== Excerpted data

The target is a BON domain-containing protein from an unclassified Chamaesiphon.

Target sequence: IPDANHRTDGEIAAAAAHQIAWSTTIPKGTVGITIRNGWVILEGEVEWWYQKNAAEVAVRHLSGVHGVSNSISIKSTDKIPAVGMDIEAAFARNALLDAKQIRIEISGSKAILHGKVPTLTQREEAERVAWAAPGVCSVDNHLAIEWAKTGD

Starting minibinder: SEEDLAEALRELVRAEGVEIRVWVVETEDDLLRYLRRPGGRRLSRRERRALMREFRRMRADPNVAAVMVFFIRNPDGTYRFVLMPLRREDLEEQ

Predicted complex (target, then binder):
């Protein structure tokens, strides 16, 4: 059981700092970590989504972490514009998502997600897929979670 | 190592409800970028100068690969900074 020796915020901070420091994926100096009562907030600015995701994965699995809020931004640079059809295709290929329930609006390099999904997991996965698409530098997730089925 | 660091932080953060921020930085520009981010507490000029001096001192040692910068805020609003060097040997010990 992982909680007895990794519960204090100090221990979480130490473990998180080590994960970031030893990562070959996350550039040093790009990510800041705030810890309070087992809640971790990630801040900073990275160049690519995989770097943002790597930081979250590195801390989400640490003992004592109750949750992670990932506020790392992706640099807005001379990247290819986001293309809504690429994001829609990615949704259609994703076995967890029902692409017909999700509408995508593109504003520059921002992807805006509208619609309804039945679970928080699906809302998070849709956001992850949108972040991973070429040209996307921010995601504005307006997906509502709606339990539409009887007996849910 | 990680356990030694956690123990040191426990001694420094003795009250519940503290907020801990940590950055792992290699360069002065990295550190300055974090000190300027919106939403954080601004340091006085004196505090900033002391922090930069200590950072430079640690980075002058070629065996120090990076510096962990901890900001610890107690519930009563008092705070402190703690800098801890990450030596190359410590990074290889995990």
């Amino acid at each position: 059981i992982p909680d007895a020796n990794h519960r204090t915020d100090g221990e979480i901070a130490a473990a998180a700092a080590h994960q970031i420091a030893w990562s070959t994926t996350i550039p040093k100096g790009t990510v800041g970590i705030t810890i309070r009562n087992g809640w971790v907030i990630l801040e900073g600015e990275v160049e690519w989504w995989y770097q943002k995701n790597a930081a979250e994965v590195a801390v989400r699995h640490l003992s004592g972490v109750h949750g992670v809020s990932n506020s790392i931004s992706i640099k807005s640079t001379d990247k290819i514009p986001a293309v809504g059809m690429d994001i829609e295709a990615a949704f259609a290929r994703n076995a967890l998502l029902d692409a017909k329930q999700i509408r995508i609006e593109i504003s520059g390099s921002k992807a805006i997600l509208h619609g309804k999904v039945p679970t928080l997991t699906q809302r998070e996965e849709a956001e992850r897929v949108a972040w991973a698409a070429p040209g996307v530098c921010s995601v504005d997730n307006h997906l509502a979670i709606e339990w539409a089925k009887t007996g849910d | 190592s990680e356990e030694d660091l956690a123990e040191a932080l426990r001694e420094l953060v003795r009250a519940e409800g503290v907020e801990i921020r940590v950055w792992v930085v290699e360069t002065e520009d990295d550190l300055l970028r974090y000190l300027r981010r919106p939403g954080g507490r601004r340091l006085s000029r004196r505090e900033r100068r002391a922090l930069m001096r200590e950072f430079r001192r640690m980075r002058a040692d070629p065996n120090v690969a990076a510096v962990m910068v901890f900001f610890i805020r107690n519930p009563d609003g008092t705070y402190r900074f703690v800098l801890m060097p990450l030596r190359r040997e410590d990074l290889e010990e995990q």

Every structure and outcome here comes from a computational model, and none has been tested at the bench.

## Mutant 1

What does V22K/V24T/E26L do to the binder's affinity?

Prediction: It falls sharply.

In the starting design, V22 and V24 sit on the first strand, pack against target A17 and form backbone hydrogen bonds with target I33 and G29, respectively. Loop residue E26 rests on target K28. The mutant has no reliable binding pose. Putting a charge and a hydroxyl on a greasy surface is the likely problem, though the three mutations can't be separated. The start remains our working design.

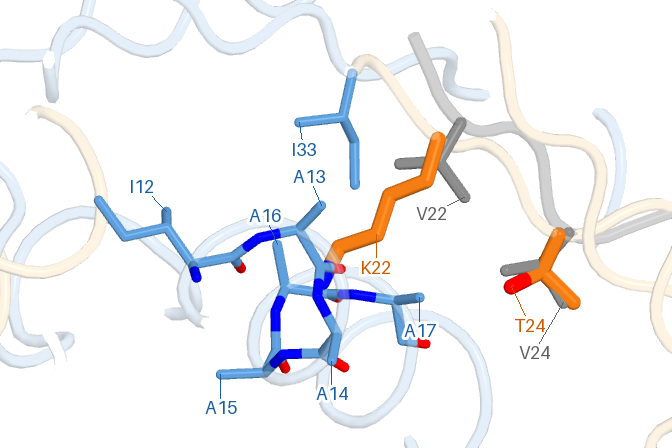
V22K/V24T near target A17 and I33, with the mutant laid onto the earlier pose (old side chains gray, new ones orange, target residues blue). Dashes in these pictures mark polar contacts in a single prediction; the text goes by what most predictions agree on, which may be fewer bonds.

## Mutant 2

====
== Excerpted data

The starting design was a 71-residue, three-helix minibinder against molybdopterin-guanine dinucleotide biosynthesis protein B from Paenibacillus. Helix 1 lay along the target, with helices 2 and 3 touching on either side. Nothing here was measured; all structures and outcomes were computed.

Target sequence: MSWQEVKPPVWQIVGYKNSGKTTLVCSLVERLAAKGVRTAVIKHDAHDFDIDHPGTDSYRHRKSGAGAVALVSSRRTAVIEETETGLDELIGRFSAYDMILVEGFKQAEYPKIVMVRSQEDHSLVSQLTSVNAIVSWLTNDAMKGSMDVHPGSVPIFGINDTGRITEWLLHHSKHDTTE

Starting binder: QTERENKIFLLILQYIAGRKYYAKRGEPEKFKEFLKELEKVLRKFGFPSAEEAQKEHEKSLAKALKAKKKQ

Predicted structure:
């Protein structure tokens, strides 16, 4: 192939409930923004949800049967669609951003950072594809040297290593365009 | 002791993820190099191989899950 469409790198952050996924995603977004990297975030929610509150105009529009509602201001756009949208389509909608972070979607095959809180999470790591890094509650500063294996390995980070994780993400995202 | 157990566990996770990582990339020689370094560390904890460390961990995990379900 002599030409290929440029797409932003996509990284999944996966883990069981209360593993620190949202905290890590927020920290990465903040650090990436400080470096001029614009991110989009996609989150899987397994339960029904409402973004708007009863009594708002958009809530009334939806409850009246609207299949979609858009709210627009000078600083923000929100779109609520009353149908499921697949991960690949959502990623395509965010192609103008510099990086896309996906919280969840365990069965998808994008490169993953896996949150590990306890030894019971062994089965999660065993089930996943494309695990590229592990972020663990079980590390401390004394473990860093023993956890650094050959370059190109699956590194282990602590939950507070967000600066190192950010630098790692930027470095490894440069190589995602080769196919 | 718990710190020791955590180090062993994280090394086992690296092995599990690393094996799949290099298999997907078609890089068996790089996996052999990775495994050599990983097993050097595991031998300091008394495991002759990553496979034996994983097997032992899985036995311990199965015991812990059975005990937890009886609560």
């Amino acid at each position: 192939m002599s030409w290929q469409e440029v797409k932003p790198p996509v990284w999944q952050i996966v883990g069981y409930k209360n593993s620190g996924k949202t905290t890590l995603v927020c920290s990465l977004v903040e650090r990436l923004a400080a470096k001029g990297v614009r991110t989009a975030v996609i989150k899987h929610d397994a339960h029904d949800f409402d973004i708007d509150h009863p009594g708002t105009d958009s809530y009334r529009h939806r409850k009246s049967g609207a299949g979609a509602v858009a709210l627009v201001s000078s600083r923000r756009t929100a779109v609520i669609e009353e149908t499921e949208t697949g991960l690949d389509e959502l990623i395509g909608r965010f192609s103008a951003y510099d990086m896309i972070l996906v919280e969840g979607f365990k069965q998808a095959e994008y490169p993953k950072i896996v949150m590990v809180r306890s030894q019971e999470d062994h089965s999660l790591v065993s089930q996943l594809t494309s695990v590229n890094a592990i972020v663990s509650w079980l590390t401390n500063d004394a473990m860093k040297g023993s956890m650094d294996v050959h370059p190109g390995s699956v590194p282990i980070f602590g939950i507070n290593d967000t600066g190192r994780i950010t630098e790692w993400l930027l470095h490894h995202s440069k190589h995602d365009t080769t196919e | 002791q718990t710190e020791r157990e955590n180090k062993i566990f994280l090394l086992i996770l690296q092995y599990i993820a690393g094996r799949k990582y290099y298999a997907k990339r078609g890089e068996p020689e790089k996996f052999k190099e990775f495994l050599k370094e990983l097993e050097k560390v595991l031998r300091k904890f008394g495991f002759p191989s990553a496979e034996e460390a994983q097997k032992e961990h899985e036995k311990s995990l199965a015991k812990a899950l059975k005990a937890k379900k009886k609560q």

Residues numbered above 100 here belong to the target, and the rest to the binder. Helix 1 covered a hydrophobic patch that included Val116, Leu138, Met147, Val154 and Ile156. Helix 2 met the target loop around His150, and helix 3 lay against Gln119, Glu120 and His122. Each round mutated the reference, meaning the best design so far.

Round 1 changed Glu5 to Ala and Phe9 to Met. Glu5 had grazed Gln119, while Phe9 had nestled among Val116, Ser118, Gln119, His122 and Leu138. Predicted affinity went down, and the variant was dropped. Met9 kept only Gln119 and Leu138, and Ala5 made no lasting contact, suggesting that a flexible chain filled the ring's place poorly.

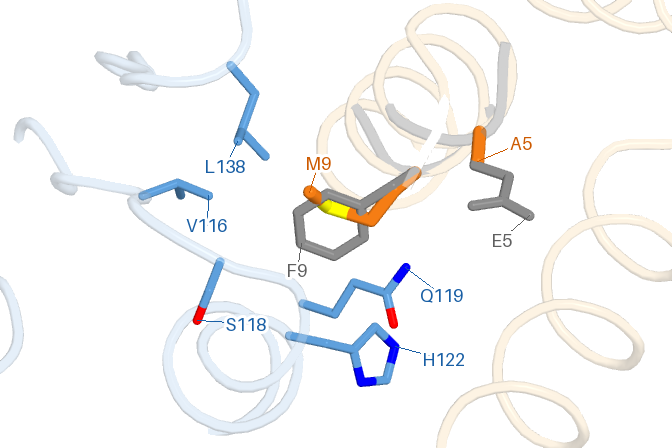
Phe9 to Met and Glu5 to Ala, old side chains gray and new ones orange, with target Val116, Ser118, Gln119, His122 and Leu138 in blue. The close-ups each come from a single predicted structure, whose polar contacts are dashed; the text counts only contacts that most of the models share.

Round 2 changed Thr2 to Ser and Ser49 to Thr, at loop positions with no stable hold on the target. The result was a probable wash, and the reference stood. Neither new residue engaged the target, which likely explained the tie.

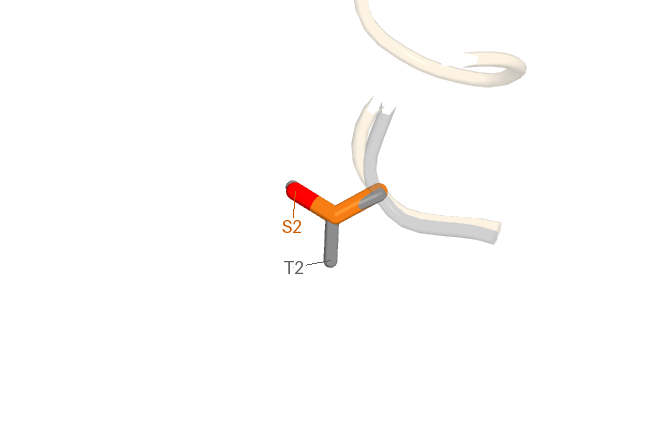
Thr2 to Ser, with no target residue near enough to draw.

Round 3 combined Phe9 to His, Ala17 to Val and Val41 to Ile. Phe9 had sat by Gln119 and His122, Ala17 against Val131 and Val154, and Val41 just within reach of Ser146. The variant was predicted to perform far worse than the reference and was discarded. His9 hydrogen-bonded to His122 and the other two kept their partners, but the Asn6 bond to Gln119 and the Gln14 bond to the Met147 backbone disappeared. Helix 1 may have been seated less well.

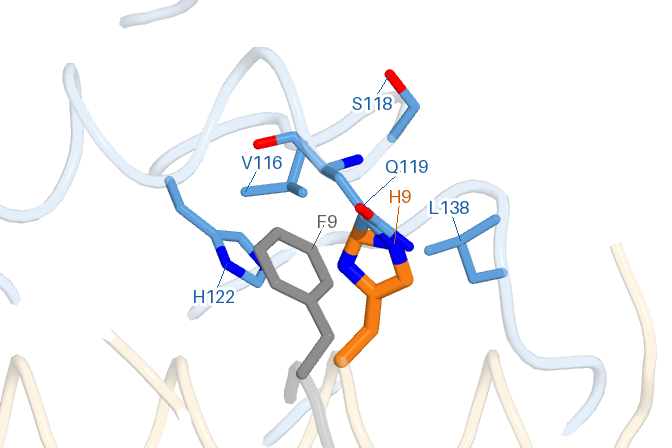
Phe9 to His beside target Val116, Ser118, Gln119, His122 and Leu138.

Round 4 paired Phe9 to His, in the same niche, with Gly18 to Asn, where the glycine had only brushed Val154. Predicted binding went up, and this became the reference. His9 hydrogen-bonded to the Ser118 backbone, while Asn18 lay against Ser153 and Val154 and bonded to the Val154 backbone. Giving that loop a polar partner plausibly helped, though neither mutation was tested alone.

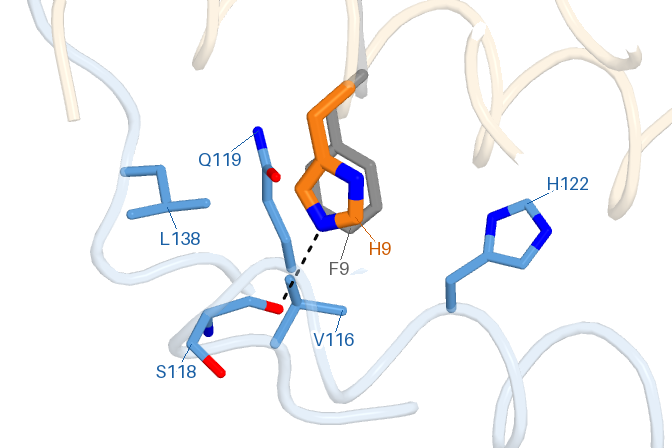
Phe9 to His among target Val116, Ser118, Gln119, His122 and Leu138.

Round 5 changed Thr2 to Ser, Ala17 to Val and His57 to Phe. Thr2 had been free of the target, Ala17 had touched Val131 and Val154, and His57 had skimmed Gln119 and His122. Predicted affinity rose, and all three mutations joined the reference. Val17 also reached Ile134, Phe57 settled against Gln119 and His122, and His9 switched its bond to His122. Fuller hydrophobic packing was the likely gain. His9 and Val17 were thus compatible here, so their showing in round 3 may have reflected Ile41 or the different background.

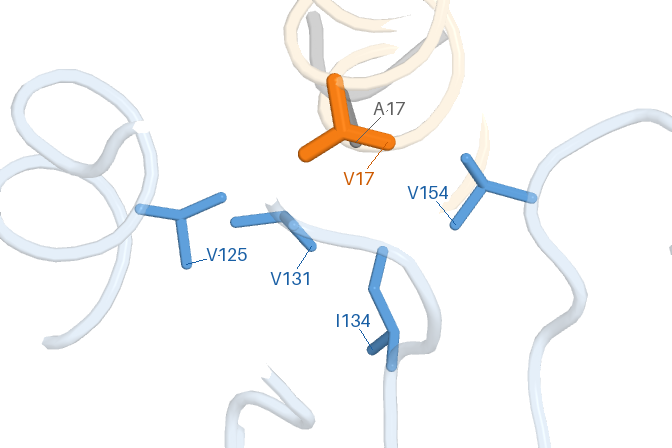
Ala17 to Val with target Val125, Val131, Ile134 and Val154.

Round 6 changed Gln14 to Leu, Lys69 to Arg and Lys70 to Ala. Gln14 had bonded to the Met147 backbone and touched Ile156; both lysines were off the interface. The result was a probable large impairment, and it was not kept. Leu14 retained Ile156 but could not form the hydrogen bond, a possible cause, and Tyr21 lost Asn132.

====
== Excerpted data

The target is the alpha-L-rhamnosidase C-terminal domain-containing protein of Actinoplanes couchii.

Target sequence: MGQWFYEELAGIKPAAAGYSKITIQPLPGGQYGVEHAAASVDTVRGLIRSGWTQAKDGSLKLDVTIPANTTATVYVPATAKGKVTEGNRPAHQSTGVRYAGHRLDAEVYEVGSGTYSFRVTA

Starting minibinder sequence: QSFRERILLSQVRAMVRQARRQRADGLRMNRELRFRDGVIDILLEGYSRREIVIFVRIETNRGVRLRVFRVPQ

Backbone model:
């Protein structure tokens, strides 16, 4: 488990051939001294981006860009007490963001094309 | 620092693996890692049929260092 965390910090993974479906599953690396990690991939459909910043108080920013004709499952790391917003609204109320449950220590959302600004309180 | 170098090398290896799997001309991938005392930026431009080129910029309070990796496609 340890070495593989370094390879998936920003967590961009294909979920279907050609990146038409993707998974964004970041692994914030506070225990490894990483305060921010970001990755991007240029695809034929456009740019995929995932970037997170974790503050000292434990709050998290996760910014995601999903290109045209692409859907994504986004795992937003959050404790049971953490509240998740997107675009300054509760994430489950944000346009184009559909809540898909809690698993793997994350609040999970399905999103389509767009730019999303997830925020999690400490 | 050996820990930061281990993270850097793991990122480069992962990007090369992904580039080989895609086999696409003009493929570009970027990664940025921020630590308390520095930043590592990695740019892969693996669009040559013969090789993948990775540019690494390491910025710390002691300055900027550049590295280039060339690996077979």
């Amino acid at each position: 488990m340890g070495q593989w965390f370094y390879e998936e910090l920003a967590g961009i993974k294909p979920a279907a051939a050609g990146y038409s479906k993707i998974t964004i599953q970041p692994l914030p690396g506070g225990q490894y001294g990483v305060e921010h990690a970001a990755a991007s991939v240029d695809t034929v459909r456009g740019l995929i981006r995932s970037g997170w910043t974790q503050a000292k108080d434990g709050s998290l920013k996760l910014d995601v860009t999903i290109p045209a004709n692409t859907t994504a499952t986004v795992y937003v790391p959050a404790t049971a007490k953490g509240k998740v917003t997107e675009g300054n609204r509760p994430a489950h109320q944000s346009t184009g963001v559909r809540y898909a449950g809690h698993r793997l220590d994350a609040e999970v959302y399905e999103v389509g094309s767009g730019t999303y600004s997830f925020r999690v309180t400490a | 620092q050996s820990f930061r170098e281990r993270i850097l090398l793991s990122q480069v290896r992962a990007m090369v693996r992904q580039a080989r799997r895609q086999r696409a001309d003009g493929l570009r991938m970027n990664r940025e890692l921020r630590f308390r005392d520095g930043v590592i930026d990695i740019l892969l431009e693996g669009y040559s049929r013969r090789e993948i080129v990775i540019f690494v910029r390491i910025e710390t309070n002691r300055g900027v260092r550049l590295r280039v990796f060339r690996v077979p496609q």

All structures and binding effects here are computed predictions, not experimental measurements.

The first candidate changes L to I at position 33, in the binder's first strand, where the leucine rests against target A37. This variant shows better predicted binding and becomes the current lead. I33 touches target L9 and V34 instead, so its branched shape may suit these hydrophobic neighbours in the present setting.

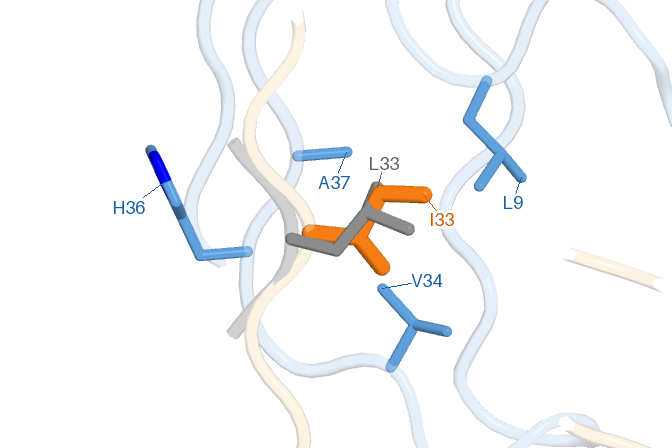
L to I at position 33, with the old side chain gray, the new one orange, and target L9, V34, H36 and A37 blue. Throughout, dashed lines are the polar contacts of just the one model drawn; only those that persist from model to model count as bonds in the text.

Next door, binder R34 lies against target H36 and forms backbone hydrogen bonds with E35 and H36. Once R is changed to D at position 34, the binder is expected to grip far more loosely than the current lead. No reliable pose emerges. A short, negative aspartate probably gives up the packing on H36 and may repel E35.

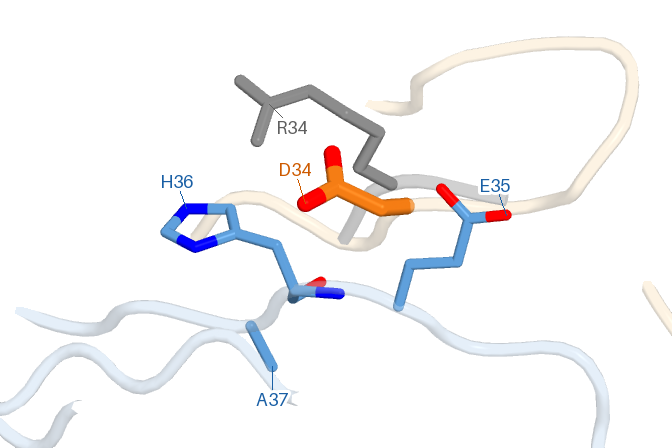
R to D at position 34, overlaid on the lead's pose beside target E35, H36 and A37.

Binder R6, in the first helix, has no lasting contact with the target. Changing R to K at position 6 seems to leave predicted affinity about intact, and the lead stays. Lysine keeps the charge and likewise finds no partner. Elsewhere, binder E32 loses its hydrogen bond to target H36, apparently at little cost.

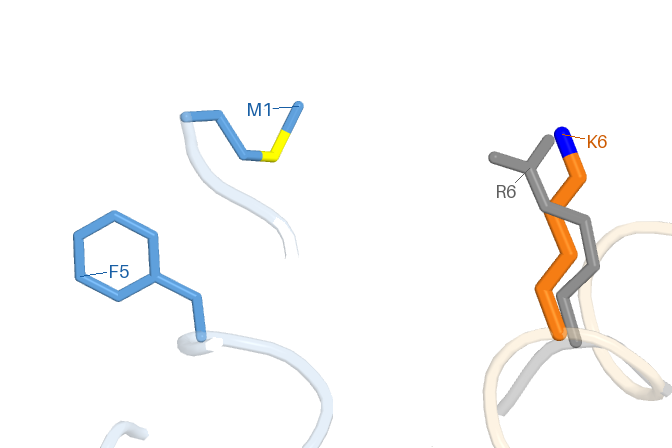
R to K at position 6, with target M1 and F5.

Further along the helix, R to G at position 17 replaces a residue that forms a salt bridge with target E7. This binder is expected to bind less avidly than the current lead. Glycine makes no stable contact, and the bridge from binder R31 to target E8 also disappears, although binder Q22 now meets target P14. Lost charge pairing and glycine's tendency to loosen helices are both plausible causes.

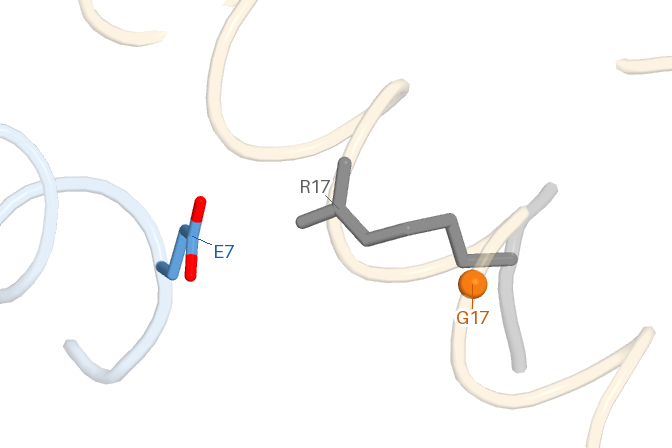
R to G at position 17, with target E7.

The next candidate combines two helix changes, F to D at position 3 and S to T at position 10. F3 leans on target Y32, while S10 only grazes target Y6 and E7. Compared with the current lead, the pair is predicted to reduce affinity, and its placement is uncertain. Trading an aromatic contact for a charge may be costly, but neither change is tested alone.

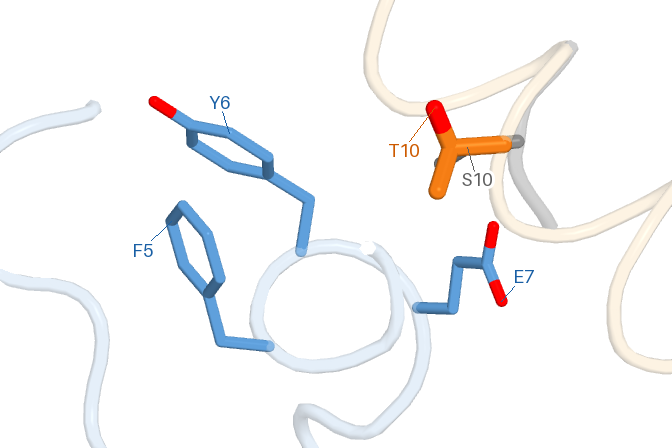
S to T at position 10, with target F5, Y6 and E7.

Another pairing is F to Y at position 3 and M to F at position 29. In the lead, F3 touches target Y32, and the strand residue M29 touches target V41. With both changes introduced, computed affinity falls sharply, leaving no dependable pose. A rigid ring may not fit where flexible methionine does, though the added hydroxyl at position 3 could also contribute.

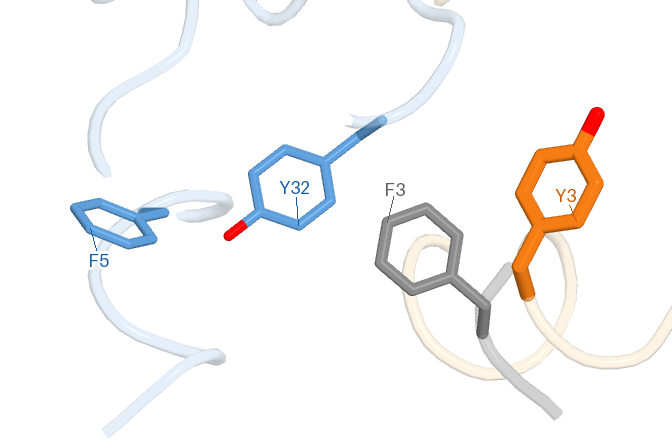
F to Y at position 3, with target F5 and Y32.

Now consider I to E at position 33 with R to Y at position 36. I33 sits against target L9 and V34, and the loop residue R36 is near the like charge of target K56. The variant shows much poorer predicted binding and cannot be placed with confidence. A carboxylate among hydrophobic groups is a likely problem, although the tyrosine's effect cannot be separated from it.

====

Return all lines of the data in which the string "near" appears.

• _Exercise output_:
V22K/V24T near target A17 and I33, with the mutant laid onto the earlier pose (old side chains gray, new ones orange, target residues blue). Dashes in these pictures mark polar contacts in a single prediction; the text goes by what most predictions agree on, which may be fewer bonds.
Thr2 to Ser, with no target residue near enough to draw.
Now consider I to E at position 33 with R to Y at position 36. I33 sits against target L9 and V34, and the loop residue R36 is near the like charge of target K56. The variant shows much poorer predicted binding and cannot be placed with confidence. A carboxylate among hydrophobic groups is a likely problem, although the tyrosine's effect cannot be separated from it.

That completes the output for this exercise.